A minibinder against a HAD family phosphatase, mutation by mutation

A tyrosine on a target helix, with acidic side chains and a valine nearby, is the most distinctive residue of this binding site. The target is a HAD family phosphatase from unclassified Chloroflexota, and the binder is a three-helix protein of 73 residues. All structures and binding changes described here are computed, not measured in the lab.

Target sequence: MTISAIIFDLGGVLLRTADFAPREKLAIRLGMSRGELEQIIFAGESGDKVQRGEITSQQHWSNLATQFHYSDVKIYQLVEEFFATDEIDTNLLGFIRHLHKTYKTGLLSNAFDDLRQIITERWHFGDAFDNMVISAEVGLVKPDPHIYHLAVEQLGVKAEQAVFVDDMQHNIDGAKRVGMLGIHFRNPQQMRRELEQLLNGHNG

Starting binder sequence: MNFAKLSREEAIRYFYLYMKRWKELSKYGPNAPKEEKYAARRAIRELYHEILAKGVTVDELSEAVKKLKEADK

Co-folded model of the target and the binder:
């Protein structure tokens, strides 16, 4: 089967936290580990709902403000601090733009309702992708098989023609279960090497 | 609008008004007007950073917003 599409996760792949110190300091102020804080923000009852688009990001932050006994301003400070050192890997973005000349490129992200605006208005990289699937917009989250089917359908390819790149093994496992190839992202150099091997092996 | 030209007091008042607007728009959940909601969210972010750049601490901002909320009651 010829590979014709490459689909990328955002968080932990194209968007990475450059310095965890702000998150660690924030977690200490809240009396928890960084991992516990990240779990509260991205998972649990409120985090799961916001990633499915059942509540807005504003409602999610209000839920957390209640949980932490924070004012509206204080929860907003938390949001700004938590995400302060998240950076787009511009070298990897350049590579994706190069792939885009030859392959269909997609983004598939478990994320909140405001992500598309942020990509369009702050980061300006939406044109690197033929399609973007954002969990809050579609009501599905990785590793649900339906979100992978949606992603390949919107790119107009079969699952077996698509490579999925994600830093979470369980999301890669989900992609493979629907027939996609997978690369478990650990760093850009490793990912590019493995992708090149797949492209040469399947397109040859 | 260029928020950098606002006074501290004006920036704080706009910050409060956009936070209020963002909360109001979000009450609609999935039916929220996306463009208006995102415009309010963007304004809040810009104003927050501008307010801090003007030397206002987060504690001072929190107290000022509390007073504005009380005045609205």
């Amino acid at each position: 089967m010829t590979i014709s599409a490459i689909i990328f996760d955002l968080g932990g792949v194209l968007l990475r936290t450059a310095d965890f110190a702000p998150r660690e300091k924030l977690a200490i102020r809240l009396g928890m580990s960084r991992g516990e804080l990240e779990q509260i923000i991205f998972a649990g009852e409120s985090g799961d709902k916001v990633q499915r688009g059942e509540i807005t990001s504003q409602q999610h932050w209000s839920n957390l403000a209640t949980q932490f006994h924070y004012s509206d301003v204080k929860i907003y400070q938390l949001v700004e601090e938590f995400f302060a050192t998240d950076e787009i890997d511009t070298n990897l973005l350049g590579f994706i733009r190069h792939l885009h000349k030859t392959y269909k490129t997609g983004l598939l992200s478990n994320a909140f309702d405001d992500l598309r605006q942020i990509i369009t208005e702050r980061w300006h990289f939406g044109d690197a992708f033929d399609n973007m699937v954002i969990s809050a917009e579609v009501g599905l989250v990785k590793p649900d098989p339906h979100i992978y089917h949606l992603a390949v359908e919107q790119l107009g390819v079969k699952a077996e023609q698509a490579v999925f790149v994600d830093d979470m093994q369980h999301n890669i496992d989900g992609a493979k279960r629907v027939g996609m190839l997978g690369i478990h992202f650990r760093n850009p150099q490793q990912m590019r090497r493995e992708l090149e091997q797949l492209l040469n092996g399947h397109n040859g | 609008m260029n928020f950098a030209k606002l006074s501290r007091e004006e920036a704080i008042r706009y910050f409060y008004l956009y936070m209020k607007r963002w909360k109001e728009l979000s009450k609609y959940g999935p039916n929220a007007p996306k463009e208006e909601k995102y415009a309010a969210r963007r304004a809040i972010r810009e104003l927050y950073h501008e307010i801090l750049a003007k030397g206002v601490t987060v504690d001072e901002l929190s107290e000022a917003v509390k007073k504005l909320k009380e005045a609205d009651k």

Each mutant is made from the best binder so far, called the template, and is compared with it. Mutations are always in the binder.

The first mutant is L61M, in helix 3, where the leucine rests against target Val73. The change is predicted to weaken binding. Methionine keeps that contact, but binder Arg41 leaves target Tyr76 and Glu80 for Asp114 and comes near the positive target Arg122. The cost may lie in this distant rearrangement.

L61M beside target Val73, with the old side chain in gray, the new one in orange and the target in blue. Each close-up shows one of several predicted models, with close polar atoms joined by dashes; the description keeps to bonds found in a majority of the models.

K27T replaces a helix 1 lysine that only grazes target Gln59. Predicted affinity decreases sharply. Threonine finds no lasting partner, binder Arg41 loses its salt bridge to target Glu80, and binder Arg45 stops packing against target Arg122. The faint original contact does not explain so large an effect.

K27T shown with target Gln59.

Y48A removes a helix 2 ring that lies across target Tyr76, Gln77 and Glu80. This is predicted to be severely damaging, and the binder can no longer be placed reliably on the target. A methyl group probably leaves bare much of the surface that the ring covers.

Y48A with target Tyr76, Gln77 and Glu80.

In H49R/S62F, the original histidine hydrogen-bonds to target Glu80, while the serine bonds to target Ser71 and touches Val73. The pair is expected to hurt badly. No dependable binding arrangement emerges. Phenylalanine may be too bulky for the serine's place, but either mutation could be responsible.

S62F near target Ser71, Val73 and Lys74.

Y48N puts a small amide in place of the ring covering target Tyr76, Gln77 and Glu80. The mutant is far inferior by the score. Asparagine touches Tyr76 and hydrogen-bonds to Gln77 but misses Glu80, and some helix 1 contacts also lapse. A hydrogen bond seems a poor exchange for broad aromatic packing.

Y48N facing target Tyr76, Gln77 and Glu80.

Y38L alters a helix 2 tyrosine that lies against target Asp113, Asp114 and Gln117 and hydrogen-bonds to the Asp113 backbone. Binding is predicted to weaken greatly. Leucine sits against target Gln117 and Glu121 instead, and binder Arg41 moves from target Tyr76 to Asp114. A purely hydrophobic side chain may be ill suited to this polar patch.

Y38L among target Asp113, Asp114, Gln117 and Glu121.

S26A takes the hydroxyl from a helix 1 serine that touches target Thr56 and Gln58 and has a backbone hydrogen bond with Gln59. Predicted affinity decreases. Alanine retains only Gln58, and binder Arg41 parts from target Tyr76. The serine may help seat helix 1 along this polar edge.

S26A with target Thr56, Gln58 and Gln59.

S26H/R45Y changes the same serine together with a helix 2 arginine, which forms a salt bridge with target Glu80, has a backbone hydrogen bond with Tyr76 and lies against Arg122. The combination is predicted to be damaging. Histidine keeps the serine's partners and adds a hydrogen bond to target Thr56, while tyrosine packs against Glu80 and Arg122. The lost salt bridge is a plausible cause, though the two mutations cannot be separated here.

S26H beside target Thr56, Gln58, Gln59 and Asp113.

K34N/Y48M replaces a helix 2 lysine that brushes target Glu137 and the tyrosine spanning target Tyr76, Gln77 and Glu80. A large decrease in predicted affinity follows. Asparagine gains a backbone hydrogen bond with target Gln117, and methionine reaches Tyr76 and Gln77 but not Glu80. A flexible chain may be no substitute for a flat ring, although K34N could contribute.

**What is being asked**
Return an exact copy of the listing above, complete in every line.

**Solution for this task**
A minibinder against a HAD family phosphatase, mutation by mutation

A tyrosine on a target helix, with acidic side chains and a valine nearby, is the most distinctive residue of this binding site. The target is a HAD family phosphatase from unclassified Chloroflexota, and the binder is a three-helix protein of 73 residues. All structures and binding changes described here are computed, not measured in the lab.

Target sequence: MTISAIIFDLGGVLLRTADFAPREKLAIRLGMSRGELEQIIFAGESGDKVQRGEITSQQHWSNLATQFHYSDVKIYQLVEEFFATDEIDTNLLGFIRHLHKTYKTGLLSNAFDDLRQIITERWHFGDAFDNMVISAEVGLVKPDPHIYHLAVEQLGVKAEQAVFVDDMQHNIDGAKRVGMLGIHFRNPQQMRRELEQLLNGHNG

Starting binder sequence: MNFAKLSREEAIRYFYLYMKRWKELSKYGPNAPKEEKYAARRAIRELYHEILAKGVTVDELSEAVKKLKEADK

Co-folded model of the target and the binder:
């Protein structure tokens, strides 16, 4: 089967936290580990709902403000601090733009309702992708098989023609279960090497 | 609008008004007007950073917003 599409996760792949110190300091102020804080923000009852688009990001932050006994301003400070050192890997973005000349490129992200605006208005990289699937917009989250089917359908390819790149093994496992190839992202150099091997092996 | 030209007091008042607007728009959940909601969210972010750049601490901002909320009651 010829590979014709490459689909990328955002968080932990194209968007990475450059310095965890702000998150660690924030977690200490809240009396928890960084991992516990990240779990509260991205998972649990409120985090799961916001990633499915059942509540807005504003409602999610209000839920957390209640949980932490924070004012509206204080929860907003938390949001700004938590995400302060998240950076787009511009070298990897350049590579994706190069792939885009030859392959269909997609983004598939478990994320909140405001992500598309942020990509369009702050980061300006939406044109690197033929399609973007954002969990809050579609009501599905990785590793649900339906979100992978949606992603390949919107790119107009079969699952077996698509490579999925994600830093979470369980999301890669989900992609493979629907027939996609997978690369478990650990760093850009490793990912590019493995992708090149797949492209040469399947397109040859 | 260029928020950098606002006074501290004006920036704080706009910050409060956009936070209020963002909360109001979000009450609609999935039916929220996306463009208006995102415009309010963007304004809040810009104003927050501008307010801090003007030397206002987060504690001072929190107290000022509390007073504005009380005045609205």
């Amino acid at each position: 089967m010829t590979i014709s599409a490459i689909i990328f996760d955002l968080g932990g792949v194209l968007l990475r936290t450059a310095d965890f110190a702000p998150r660690e300091k924030l977690a200490i102020r809240l009396g928890m580990s960084r991992g516990e804080l990240e779990q509260i923000i991205f998972a649990g009852e409120s985090g799961d709902k916001v990633q499915r688009g059942e509540i807005t990001s504003q409602q999610h932050w209000s839920n957390l403000a209640t949980q932490f006994h924070y004012s509206d301003v204080k929860i907003y400070q938390l949001v700004e601090e938590f995400f302060a050192t998240d950076e787009i890997d511009t070298n990897l973005l350049g590579f994706i733009r190069h792939l885009h000349k030859t392959y269909k490129t997609g983004l598939l992200s478990n994320a909140f309702d405001d992500l598309r605006q942020i990509i369009t208005e702050r980061w300006h990289f939406g044109d690197a992708f033929d399609n973007m699937v954002i969990s809050a917009e579609v009501g599905l989250v990785k590793p649900d098989p339906h979100i992978y089917h949606l992603a390949v359908e919107q790119l107009g390819v079969k699952a077996e023609q698509a490579v999925f790149v994600d830093d979470m093994q369980h999301n890669i496992d989900g992609a493979k279960r629907v027939g996609m190839l997978g690369i478990h992202f650990r760093n850009p150099q490793q990912m590019r090497r493995e992708l090149e091997q797949l492209l040469n092996g399947h397109n040859g | 609008m260029n928020f950098a030209k606002l006074s501290r007091e004006e920036a704080i008042r706009y910050f409060y008004l956009y936070m209020k607007r963002w909360k109001e728009l979000s009450k609609y959940g999935p039916n929220a007007p996306k463009e208006e909601k995102y415009a309010a969210r963007r304004a809040i972010r810009e104003l927050y950073h501008e307010i801090l750049a003007k030397g206002v601490t987060v504690d001072e901002l929190s107290e000022a917003v509390k007073k504005l909320k009380e005045a609205d009651k």

Each mutant is made from the best binder so far, called the template, and is compared with it. Mutations are always in the binder.

The first mutant is L61M, in helix 3, where the leucine rests against target Val73. The change is predicted to weaken binding. Methionine keeps that contact, but binder Arg41 leaves target Tyr76 and Glu80 for Asp114 and comes near the positive target Arg122. The cost may lie in this distant rearrangement.

L61M beside target Val73, with the old side chain in gray, the new one in orange and the target in blue. Each close-up shows one of several predicted models, with close polar atoms joined by dashes; the description keeps to bonds found in a majority of the models.

K27T replaces a helix 1 lysine that only grazes target Gln59. Predicted affinity decreases sharply. Threonine finds no lasting partner, binder Arg41 loses its salt bridge to target Glu80, and binder Arg45 stops packing against target Arg122. The faint original contact does not explain so large an effect.

K27T shown with target Gln59.

Y48A removes a helix 2 ring that lies across target Tyr76, Gln77 and Glu80. This is predicted to be severely damaging, and the binder can no longer be placed reliably on the target. A methyl group probably leaves bare much of the surface that the ring covers.

Y48A with target Tyr76, Gln77 and Glu80.

In H49R/S62F, the original histidine hydrogen-bonds to target Glu80, while the serine bonds to target Ser71 and touches Val73. The pair is expected to hurt badly. No dependable binding arrangement emerges. Phenylalanine may be too bulky for the serine's place, but either mutation could be responsible.

S62F near target Ser71, Val73 and Lys74.

Y48N puts a small amide in place of the ring covering target Tyr76, Gln77 and Glu80. The mutant is far inferior by the score. Asparagine touches Tyr76 and hydrogen-bonds to Gln77 but misses Glu80, and some helix 1 contacts also lapse. A hydrogen bond seems a poor exchange for broad aromatic packing.

Y48N facing target Tyr76, Gln77 and Glu80.

Y38L alters a helix 2 tyrosine that lies against target Asp113, Asp114 and Gln117 and hydrogen-bonds to the Asp113 backbone. Binding is predicted to weaken greatly. Leucine sits against target Gln117 and Glu121 instead, and binder Arg41 moves from target Tyr76 to Asp114. A purely hydrophobic side chain may be ill suited to this polar patch.

Y38L among target Asp113, Asp114, Gln117 and Glu121.

S26A takes the hydroxyl from a helix 1 serine that touches target Thr56 and Gln58 and has a backbone hydrogen bond with Gln59. Predicted affinity decreases. Alanine retains only Gln58, and binder Arg41 parts from target Tyr76. The serine may help seat helix 1 along this polar edge.

S26A with target Thr56, Gln58 and Gln59.

S26H/R45Y changes the same serine together with a helix 2 arginine, which forms a salt bridge with target Glu80, has a backbone hydrogen bond with Tyr76 and lies against Arg122. The combination is predicted to be damaging. Histidine keeps the serine's partners and adds a hydrogen bond to target Thr56, while tyrosine packs against Glu80 and Arg122. The lost salt bridge is a plausible cause, though the two mutations cannot be separated here.

S26H beside target Thr56, Gln58, Gln59 and Asp113.

K34N/Y48M replaces a helix 2 lysine that brushes target Glu137 and the tyrosine spanning target Tyr76, Gln77 and Glu80. A large decrease in predicted affinity follows. Asparagine gains a backbone hydrogen bond with target Gln117, and methionine reaches Tyr76 and Gln77 but not Glu80. A flexible chain may be no substitute for a flat ring, although K34N could contribute.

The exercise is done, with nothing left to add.